When we were children, we had Mum's cassette recorder and we would compose and put together who radio programs of the variety show type. We would script little plays, ads and news bulletins (a la The Two Ronnies) and then present them to our parents (we being my sister, my brother and myself - and any visiting child at the time).


I sometimes feel sorry for my only child not having any siblings, but then, she is quite happy in enlisting the help of those around her big or small - so in such endeavours I lose my sympathy and again go for the awe (okay, and small moments of frustration as Mummy really needs to put the dinner on).


As a very young child she was a crack-up in the car, mimicing and pulling faces and noises and playing with words. I told her she would be a comedienne one day - she nearly cried as she replied "No Mummy, I don't want to be a 'medienne, I want to be a nurse".


But I think she has the goods to be a director or producer. I have already made her promise that I will be her date to the Oscars!

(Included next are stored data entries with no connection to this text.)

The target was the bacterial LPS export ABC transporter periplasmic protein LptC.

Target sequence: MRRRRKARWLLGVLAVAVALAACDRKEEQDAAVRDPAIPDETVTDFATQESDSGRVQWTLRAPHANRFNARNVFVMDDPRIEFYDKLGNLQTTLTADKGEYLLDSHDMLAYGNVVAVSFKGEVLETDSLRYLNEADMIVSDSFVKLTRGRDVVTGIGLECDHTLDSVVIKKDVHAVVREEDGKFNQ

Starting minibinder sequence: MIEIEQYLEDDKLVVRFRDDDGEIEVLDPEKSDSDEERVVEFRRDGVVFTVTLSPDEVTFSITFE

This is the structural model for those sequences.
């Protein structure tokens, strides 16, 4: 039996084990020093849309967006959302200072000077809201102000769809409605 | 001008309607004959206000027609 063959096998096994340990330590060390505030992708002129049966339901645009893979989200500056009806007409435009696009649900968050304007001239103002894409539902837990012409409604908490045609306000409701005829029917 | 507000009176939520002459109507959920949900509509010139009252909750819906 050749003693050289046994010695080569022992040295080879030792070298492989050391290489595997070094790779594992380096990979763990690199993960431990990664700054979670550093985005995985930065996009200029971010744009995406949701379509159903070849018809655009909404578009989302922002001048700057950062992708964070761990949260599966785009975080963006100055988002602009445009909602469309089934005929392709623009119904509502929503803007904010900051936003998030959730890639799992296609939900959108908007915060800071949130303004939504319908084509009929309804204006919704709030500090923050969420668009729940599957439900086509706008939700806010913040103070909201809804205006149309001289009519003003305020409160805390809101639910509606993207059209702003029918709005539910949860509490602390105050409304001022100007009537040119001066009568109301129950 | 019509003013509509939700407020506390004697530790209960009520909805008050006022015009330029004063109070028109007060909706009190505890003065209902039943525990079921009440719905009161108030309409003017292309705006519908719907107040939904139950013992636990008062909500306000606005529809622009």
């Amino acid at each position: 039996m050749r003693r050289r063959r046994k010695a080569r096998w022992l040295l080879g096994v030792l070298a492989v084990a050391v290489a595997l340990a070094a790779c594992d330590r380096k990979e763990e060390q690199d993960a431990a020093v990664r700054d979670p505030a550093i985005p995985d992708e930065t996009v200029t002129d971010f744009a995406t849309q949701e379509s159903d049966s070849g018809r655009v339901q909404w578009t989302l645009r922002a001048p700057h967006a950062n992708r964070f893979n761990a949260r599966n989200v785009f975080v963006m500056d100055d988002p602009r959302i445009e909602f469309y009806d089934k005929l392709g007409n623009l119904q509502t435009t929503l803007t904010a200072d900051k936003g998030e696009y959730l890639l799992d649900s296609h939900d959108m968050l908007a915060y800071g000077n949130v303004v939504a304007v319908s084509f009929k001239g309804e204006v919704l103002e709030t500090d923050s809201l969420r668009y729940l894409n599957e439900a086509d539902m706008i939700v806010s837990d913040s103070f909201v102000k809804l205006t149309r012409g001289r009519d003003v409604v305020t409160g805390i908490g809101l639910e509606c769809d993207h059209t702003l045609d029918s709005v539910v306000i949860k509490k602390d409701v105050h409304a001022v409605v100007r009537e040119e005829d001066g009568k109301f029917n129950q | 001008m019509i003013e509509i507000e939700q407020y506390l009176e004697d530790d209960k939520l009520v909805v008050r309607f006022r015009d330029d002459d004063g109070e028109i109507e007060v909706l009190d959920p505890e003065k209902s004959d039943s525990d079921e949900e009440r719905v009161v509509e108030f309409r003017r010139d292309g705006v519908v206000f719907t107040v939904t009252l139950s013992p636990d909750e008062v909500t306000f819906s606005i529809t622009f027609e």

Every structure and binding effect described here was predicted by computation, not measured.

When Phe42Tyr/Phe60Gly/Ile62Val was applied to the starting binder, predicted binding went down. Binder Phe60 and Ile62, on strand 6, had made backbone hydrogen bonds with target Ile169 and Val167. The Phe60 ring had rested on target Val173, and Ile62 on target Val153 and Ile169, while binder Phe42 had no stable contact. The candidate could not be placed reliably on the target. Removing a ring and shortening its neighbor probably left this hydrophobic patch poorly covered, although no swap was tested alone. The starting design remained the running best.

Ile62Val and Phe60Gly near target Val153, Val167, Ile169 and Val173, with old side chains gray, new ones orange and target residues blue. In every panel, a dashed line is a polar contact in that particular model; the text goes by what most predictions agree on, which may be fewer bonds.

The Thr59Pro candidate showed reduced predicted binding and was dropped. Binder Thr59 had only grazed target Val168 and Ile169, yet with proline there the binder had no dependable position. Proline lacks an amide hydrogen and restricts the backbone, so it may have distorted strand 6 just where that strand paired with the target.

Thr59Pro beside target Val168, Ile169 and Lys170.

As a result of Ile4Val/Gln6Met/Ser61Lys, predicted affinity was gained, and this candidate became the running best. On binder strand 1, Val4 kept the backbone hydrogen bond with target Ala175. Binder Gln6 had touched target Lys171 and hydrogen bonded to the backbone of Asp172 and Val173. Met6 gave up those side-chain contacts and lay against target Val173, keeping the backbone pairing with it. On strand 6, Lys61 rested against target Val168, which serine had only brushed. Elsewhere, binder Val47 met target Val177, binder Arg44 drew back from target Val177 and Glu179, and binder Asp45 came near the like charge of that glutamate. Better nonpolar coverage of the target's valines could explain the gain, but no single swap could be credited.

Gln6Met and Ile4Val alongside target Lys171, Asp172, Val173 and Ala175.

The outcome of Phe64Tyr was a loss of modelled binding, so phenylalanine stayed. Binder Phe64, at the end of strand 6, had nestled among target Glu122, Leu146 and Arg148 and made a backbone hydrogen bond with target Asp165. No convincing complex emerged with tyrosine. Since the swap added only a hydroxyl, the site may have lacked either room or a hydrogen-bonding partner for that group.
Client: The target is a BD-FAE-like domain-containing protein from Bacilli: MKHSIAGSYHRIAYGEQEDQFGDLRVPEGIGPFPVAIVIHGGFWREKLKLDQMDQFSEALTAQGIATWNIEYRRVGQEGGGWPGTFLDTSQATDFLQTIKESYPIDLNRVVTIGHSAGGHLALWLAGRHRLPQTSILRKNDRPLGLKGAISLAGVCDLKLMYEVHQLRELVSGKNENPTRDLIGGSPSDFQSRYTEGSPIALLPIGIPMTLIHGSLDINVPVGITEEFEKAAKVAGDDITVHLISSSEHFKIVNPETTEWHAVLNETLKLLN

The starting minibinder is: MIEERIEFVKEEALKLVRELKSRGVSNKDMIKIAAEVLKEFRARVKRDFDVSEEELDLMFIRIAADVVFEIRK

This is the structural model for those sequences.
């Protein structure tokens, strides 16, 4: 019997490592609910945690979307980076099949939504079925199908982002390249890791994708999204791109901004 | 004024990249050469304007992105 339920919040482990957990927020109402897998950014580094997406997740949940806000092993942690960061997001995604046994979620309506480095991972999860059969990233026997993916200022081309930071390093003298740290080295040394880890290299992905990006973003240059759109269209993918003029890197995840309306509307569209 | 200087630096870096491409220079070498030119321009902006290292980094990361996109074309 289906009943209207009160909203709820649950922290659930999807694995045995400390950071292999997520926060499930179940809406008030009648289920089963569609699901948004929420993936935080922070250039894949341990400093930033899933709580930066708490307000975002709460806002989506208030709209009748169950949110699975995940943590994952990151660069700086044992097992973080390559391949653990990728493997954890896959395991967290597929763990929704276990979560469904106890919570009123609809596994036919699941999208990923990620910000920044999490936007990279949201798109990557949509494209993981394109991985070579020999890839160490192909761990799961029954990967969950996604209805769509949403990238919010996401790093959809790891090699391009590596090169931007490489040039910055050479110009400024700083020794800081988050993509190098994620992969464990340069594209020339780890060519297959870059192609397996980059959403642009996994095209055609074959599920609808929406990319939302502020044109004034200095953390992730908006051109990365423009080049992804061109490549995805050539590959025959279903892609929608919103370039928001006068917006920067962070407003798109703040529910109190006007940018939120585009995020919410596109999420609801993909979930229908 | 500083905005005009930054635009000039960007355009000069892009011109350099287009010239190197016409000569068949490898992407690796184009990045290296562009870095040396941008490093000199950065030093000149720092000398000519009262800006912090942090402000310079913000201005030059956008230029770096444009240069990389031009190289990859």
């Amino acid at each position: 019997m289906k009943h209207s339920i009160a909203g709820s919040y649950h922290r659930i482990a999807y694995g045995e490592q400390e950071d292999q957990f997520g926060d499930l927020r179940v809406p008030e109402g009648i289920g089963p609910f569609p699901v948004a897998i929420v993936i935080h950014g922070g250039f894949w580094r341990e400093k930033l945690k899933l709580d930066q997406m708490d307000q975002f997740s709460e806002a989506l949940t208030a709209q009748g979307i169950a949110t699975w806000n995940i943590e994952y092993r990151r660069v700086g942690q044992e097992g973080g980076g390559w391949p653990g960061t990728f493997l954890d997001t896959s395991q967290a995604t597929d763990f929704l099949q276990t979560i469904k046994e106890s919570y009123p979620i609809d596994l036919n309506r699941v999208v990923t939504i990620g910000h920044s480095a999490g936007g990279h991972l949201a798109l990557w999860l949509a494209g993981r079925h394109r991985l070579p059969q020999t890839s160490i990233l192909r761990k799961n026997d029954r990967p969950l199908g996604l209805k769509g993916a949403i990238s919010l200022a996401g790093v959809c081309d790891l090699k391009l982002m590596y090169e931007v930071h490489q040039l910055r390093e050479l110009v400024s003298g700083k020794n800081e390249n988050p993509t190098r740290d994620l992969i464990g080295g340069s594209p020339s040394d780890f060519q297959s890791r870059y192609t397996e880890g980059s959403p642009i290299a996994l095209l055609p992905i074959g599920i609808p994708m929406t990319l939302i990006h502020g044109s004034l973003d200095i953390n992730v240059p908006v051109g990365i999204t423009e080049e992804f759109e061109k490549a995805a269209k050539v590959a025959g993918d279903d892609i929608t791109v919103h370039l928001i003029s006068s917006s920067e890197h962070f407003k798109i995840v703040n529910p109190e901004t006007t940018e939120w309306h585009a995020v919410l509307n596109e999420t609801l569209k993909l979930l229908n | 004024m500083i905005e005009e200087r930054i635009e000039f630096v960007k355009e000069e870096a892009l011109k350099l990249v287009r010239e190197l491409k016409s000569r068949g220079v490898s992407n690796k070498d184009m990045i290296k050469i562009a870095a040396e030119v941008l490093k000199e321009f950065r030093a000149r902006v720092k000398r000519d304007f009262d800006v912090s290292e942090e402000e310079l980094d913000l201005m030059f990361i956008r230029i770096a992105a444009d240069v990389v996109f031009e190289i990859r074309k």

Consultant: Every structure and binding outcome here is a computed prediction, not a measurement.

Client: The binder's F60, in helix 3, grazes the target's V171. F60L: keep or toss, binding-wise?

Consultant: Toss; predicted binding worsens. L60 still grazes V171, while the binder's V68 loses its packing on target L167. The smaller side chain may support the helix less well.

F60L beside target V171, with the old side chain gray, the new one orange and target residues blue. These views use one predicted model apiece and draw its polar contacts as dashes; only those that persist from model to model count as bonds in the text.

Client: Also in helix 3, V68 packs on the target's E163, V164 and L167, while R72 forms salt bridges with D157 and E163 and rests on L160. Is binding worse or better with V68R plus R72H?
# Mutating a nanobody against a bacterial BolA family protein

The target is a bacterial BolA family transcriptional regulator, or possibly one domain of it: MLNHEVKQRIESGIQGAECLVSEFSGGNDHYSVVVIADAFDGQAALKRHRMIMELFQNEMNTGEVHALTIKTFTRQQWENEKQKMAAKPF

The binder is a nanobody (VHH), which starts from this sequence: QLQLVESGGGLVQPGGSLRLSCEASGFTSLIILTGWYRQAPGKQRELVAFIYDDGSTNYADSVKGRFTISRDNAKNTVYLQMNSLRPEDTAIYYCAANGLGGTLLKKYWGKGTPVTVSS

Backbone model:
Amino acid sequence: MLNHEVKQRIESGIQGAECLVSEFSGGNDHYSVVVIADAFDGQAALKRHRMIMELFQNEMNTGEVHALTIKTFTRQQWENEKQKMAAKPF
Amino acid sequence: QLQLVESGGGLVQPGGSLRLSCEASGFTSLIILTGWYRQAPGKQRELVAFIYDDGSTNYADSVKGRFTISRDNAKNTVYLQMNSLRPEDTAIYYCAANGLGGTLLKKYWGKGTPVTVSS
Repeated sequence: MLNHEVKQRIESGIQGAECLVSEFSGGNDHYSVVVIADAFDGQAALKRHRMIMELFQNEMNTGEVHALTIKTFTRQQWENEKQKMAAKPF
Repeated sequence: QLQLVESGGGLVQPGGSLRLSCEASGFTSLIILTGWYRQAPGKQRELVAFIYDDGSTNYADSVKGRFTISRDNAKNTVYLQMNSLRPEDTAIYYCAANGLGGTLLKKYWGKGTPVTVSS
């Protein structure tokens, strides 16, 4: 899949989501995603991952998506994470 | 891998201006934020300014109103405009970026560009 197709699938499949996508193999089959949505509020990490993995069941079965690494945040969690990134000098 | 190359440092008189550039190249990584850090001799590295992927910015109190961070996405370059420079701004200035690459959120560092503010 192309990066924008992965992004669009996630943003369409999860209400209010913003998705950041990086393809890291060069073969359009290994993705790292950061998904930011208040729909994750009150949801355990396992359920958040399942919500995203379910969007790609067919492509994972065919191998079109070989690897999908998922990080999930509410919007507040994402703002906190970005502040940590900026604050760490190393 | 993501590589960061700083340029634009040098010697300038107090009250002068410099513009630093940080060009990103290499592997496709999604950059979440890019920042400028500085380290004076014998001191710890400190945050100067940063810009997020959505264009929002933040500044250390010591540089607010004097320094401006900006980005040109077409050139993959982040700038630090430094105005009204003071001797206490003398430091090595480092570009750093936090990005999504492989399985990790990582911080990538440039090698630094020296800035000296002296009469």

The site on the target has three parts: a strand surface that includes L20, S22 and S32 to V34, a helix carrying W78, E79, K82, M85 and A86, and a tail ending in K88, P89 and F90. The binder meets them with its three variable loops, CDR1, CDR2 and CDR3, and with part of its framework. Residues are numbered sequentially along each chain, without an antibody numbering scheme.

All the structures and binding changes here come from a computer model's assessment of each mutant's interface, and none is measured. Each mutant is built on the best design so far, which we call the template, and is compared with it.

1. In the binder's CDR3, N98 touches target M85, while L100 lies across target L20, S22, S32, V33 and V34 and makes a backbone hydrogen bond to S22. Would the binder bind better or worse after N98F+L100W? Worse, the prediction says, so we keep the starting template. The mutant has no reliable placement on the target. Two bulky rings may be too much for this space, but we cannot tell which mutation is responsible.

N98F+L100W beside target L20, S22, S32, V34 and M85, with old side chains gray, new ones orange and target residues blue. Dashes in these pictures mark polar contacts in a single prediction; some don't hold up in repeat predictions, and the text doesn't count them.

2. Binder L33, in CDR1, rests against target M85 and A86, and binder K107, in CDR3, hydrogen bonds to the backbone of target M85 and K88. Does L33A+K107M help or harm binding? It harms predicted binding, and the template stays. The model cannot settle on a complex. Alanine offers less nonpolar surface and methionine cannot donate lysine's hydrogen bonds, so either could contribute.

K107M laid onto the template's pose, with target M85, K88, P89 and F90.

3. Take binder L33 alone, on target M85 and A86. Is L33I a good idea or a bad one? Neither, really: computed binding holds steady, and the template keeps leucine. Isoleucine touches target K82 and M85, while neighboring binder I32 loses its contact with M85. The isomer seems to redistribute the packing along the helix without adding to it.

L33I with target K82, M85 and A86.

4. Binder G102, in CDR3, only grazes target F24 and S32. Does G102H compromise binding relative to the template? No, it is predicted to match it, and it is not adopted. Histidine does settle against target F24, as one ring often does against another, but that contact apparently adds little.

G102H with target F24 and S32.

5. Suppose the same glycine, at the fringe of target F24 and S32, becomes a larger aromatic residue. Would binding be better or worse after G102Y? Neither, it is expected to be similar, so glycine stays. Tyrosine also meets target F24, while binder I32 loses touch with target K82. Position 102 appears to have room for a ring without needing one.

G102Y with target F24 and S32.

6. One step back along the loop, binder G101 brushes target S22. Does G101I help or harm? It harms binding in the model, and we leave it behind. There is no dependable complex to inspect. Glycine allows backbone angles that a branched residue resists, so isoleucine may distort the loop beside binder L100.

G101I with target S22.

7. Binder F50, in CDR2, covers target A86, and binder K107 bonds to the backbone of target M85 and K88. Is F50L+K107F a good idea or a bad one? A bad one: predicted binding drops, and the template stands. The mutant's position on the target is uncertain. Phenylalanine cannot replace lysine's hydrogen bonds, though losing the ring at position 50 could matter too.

When she was 4 and at childcare, she and a friend wrote a script for a fairytale they had been read. She then cast her friends in roles (and did not take the biggest one for herself - very proud of that), organised for several boys to be "the castle wall", created and organised other kids to make props, wrote a program and did tickets and seating arrangements for the play.


On being advised this by the room's Group Leader, I asked if she thought my child was "bossy". She thought for a moment and very tactfully replied "she is more of a benign dictator". lol - that's my girl.


Last weekend at her Nana's and Grandpa's, everyone was very busy packing boxes so she was playing and helping quite happily when a brainwave occurred.


She got bits of paper and made stick puppets and a puppet theatre. Then she roped me and V into being the other characters, and wrote very squiggly directions on what our stage movements were to be. Then she got Nana to be narrator and help write the narration (my daughter's penmanship, unfortunately, can be genetically traced to her mother). Finally, when her cousins and aunt and uncle arrived for afternoon tea, got her (littler) cousins to help set up the chairs.


And her performance worked - fair enough, not a very scintillating tale (from a well-read critic's perspective) but I am SO PROUD OF HER!!! Our stage directions and timing was perfect with the narration, and it worked.


She then tried to hold a Q&A session, but there are only so many questions that non-interactive adults will pose - then she gave away the puppets to her cousins.


I so wish I had thought to take pictures and keep those moments - but then, there WILL BE another production, I am sure.